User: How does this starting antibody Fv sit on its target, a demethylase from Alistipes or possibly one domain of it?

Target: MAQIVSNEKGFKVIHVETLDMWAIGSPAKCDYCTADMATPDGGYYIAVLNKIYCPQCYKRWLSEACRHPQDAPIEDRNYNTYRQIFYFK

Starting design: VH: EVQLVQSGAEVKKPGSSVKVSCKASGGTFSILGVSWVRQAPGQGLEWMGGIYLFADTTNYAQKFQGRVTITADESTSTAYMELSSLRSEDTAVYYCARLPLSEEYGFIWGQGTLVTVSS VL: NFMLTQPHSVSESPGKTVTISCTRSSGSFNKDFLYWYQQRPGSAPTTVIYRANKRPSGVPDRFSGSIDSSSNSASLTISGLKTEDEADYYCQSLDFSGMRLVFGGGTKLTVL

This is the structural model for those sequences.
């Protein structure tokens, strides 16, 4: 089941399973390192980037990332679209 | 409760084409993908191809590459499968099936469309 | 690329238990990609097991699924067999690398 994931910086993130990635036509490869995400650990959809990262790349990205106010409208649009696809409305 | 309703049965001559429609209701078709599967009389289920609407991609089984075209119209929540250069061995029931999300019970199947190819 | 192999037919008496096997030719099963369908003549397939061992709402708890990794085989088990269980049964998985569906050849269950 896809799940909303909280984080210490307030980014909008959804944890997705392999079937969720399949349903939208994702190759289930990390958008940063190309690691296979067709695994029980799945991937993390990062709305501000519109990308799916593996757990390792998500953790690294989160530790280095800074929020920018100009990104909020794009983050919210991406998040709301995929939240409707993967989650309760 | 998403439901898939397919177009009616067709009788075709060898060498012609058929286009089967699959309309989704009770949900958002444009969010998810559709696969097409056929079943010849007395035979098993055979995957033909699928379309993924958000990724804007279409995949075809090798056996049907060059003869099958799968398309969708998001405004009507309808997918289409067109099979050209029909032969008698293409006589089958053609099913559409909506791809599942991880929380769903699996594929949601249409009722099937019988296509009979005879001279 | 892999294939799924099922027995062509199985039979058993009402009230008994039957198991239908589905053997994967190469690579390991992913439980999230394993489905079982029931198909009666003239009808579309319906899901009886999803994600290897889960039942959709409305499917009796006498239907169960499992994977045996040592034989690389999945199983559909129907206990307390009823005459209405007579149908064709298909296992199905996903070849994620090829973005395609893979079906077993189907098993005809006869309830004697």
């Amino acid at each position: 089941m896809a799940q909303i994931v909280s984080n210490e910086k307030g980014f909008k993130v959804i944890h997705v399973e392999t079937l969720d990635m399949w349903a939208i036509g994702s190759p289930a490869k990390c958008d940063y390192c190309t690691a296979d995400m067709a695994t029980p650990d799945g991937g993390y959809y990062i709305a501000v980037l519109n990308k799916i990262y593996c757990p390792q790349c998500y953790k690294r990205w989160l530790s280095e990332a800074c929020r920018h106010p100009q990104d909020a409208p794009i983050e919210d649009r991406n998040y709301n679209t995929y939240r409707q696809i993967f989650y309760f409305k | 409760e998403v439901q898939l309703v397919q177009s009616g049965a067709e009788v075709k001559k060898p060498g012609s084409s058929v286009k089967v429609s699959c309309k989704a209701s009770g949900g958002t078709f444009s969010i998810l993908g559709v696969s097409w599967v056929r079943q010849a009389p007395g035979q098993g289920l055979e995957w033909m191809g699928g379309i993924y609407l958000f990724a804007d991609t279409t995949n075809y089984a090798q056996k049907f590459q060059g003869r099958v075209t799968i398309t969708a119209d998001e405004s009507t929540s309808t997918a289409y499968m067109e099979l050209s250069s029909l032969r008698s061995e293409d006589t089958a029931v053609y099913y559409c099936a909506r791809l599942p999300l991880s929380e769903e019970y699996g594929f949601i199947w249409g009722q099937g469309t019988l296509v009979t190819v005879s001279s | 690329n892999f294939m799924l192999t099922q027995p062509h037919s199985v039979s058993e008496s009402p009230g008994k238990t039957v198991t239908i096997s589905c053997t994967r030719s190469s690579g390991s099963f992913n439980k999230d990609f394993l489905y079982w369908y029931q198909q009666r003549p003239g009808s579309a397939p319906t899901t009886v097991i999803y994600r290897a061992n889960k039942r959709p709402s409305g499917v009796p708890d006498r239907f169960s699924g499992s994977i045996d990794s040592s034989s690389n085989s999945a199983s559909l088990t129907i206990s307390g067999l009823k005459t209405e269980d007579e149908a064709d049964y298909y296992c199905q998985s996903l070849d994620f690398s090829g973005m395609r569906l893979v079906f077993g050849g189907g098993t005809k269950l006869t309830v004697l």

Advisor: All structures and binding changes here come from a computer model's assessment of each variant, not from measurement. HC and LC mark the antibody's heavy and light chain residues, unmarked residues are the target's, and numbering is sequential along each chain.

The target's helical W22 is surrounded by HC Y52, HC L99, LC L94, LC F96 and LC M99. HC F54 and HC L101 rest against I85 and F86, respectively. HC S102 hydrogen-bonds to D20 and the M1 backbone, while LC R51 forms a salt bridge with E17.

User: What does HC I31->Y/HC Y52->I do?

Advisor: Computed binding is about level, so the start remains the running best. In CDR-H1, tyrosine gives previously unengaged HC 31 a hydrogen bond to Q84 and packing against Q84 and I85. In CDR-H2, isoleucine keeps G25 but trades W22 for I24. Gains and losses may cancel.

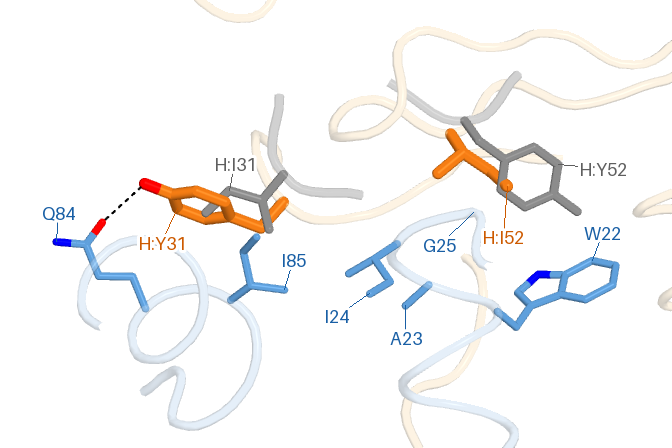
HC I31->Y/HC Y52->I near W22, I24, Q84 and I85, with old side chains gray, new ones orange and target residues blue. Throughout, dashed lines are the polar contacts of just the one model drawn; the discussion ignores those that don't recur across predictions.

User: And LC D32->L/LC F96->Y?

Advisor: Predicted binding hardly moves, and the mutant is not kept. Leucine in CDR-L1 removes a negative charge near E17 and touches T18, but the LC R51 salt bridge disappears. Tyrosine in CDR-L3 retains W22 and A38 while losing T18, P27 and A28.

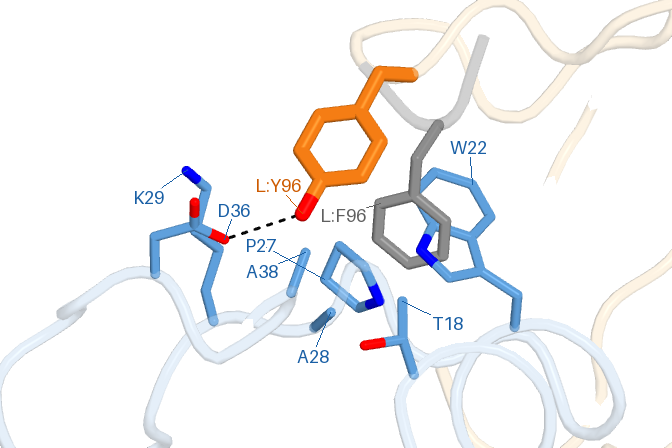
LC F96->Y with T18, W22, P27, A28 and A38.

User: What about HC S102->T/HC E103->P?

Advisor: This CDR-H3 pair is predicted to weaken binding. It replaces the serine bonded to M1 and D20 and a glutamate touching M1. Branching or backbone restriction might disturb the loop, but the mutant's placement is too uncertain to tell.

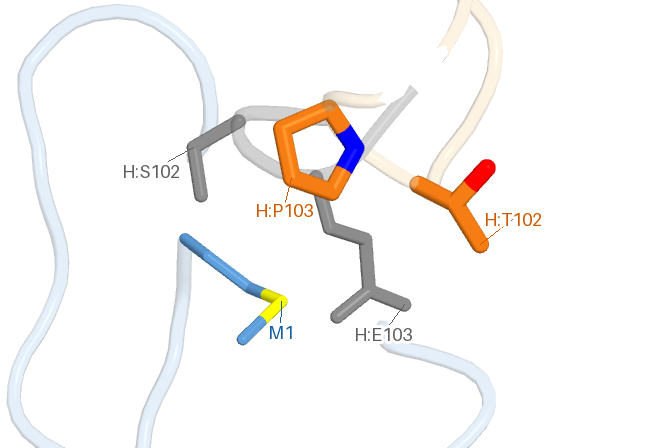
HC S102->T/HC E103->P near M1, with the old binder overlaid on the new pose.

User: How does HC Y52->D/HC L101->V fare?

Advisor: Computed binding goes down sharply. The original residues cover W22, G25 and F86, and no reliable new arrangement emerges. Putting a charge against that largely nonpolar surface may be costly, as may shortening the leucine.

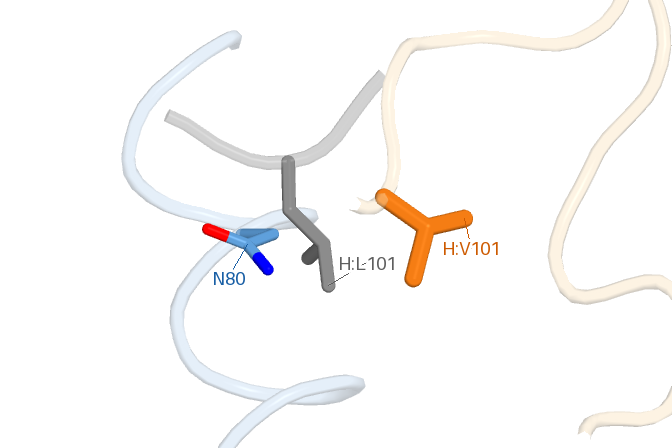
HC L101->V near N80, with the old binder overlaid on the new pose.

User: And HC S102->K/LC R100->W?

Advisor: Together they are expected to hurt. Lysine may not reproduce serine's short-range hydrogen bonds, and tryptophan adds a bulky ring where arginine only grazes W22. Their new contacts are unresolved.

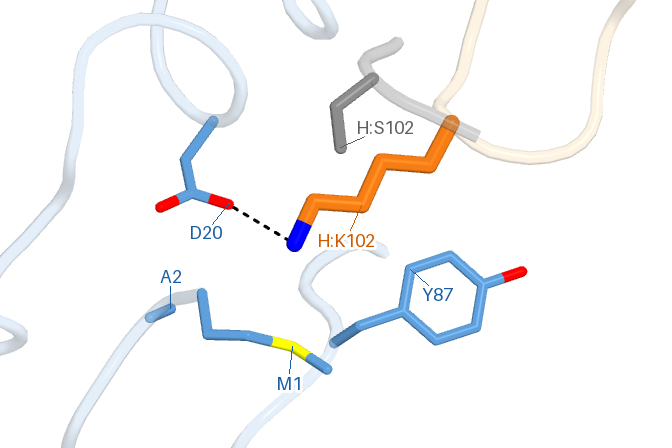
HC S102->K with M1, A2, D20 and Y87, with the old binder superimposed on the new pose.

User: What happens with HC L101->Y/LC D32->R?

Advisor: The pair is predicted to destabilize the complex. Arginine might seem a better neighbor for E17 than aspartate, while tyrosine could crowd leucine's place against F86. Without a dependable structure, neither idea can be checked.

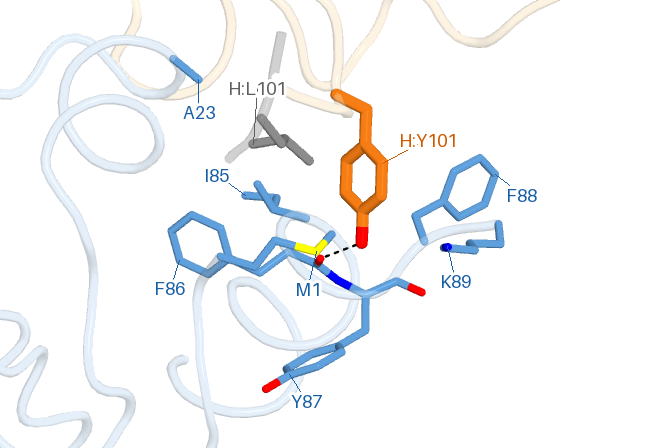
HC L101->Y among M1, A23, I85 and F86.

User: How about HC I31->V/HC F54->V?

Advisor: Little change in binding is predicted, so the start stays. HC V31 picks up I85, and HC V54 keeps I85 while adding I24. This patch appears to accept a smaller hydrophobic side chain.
------------------------------------------------------------------------
*WORK REQUEST:*
Gather, from the listing above, every line carrying the word "those".

*ANSWER SPACE:*
This is the structural model for those sequences.
HC I31->Y/HC Y52->I near W22, I24, Q84 and I85, with old side chains gray, new ones orange and target residues blue. Throughout, dashed lines are the polar contacts of just the one model drawn; the discussion ignores those that don't recur across predictions.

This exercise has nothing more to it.